Disco: CD “Amorosa”, de Rosa Passos.

Vejam como são as coisas. Eu fui professor de química por mais de trinta anos e, ao que tudo indica, terminei a carreira com o “gosto” de ter sido um bom professor. Daqueles que se preocupam efetivamente com o aprendizado dos alunos. Além disso, minha gente, nunca fui “carrasco” na correção das provas. Muito ao contrário, sempre entendi que o professor tem a obrigação de aproveitar toda e qualquer resposta produzida pelo estudante, ainda que seja apenas proporcional. Afinal, ao avaliarmos os alunos, temos o compromisso de pontuar o que o aluno sabe… e observar o que ficou faltando!
Mas o que eu queria dizer é que após a minha “aposentadoria” do giz e do quadro-negro, enveredei por outros caminhos. O primeiro foi quando cheguei em Florianópolis: tornei-me coordenador editorial de uma importante revista em São Paulo.
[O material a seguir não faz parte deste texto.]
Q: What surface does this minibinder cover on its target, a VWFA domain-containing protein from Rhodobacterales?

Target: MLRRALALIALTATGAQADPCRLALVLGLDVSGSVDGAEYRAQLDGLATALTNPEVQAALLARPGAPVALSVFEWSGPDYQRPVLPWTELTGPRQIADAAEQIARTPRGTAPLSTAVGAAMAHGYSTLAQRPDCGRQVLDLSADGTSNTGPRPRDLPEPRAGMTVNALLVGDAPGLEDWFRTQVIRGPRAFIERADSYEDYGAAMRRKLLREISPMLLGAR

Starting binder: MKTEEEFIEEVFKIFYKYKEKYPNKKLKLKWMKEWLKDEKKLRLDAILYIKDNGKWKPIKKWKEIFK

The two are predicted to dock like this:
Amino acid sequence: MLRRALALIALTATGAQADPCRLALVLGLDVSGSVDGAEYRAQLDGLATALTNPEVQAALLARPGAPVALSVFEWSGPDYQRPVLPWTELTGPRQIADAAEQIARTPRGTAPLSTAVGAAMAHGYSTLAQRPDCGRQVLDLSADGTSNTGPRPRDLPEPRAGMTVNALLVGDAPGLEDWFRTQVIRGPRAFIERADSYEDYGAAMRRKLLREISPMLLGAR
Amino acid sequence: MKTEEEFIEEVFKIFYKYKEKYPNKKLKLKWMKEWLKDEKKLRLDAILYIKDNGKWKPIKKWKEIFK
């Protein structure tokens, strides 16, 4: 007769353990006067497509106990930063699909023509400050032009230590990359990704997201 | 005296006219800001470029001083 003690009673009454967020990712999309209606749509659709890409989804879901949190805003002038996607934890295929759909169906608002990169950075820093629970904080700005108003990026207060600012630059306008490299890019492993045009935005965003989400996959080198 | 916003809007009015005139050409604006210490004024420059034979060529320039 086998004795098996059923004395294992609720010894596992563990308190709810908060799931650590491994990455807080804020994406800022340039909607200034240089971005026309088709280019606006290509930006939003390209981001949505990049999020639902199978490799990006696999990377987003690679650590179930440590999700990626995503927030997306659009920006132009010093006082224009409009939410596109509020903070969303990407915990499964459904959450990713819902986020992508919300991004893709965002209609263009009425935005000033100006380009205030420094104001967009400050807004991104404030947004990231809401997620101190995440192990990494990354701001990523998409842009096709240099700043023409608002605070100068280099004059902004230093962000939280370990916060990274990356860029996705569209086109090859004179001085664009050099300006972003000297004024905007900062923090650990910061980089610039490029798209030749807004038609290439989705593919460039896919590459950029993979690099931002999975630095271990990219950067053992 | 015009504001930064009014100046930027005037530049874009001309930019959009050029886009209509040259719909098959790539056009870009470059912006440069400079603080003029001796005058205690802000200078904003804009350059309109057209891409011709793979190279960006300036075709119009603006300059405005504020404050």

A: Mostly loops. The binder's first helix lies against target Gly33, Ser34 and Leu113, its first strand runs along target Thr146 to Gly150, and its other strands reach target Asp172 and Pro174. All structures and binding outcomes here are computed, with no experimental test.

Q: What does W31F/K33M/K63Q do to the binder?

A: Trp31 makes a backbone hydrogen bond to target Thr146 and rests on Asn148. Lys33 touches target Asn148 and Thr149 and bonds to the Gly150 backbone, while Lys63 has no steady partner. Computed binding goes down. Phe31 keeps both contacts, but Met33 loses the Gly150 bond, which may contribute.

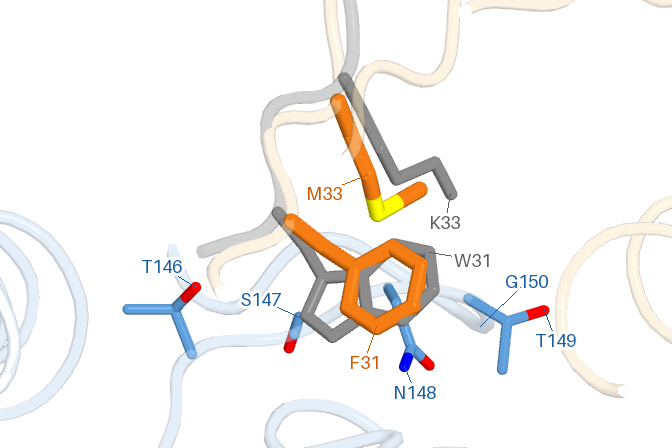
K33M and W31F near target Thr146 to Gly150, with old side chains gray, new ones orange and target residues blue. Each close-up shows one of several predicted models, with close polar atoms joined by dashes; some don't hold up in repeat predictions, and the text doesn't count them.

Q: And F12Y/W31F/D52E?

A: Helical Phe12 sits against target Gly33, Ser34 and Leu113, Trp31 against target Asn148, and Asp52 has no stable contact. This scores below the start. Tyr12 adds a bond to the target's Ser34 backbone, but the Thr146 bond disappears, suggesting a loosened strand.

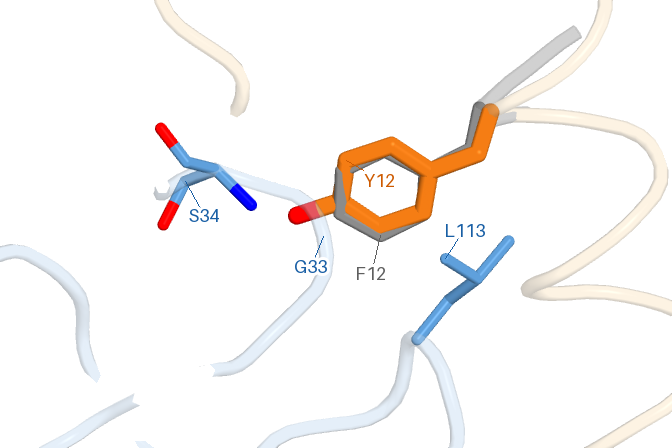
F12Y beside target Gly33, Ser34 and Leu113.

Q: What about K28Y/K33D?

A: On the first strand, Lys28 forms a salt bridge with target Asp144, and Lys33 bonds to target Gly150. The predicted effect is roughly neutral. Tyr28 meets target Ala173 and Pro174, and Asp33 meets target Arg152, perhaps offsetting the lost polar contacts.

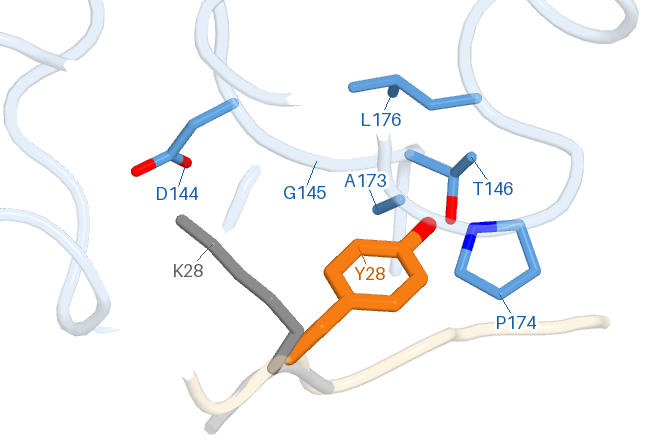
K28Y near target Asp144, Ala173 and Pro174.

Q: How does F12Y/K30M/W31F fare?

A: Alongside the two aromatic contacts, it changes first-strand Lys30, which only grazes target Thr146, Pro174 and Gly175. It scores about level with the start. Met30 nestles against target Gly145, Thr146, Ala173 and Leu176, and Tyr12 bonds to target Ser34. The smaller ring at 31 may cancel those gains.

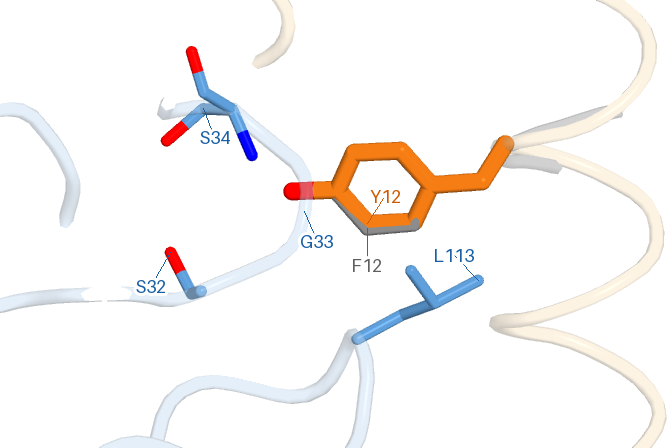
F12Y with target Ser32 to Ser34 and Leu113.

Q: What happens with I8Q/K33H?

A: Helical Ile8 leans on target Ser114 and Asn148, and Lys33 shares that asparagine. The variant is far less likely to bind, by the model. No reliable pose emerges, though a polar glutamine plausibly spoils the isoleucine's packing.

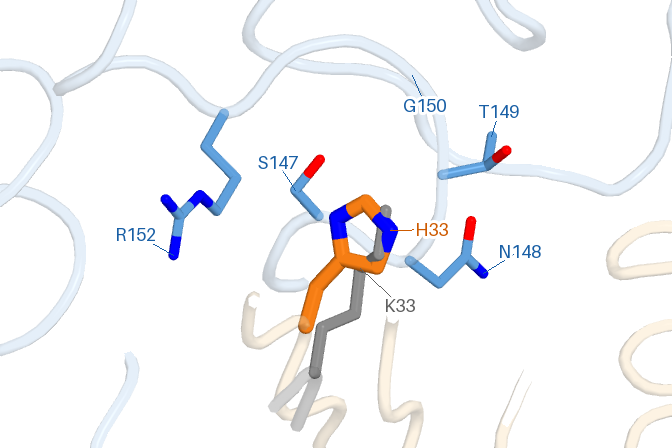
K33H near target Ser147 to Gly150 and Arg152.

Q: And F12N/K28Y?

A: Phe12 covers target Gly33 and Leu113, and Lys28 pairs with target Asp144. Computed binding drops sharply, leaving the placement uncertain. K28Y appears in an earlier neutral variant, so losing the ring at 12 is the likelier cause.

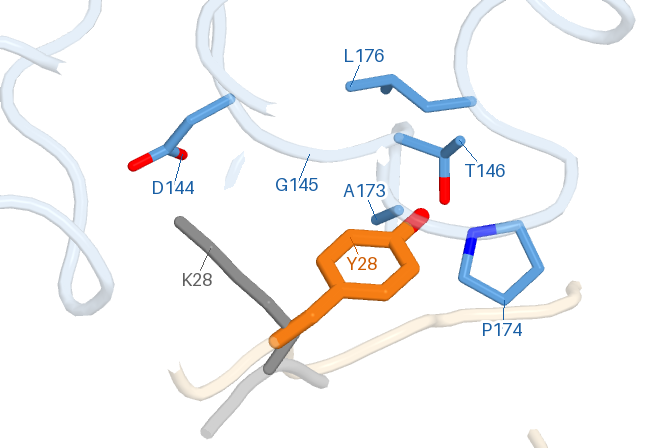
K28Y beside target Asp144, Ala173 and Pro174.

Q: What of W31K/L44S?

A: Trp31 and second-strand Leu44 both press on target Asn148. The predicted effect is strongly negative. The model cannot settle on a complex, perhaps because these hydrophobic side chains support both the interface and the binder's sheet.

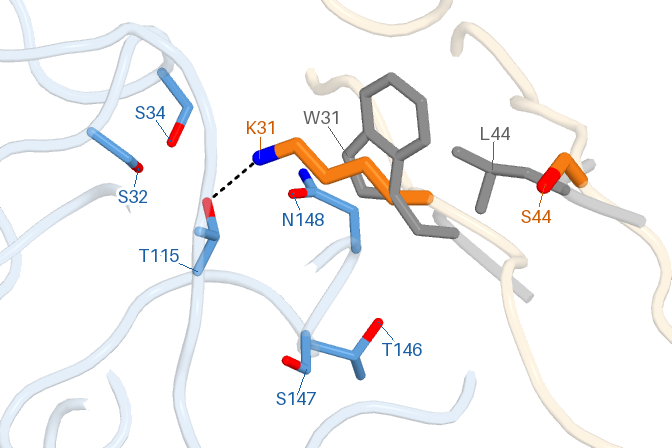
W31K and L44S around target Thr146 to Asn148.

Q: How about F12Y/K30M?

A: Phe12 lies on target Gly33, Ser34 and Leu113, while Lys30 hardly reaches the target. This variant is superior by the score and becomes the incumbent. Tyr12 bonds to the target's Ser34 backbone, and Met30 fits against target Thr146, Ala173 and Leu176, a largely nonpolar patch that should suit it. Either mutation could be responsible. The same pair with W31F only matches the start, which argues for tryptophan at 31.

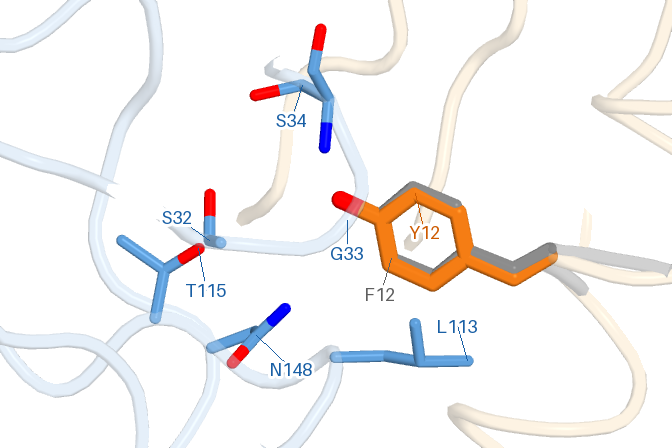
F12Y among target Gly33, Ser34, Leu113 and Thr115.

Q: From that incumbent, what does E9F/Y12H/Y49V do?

Lá, aprendi a diagramar, fazer “layout”, revisar textos e, por fim, escrever artigos e crônicas sobre cinema e sobre o jazz, minhas duas paixões ao lado da literatura. Foi um rico aprendizado, creiam-me. O segundo foi quando me aventurei a dar cursos sobre a história do jazz, sobre literatura e sobre o cinema. Aí, meus amigos, eu descobri que a capacidade de o homem aprender é ilimitada. E prazerosa!
“Mas o que isso tudo tem a ver com o disco da Rosa Passos, Carlos”, perguntarão! Céus… queiram me desculpar. É que eu comecei a escutar o CD “Amorosa”, da Rosa Passos e acabei “viajando” nos pensamentos, propiciando essas digressões…
Então, pelo sim ou pelo não, acho que vocês deveriam conferir. Vai que o seu “motivo” é também intrigante e lhe permitirá boas lembranças, não valerá a pena?!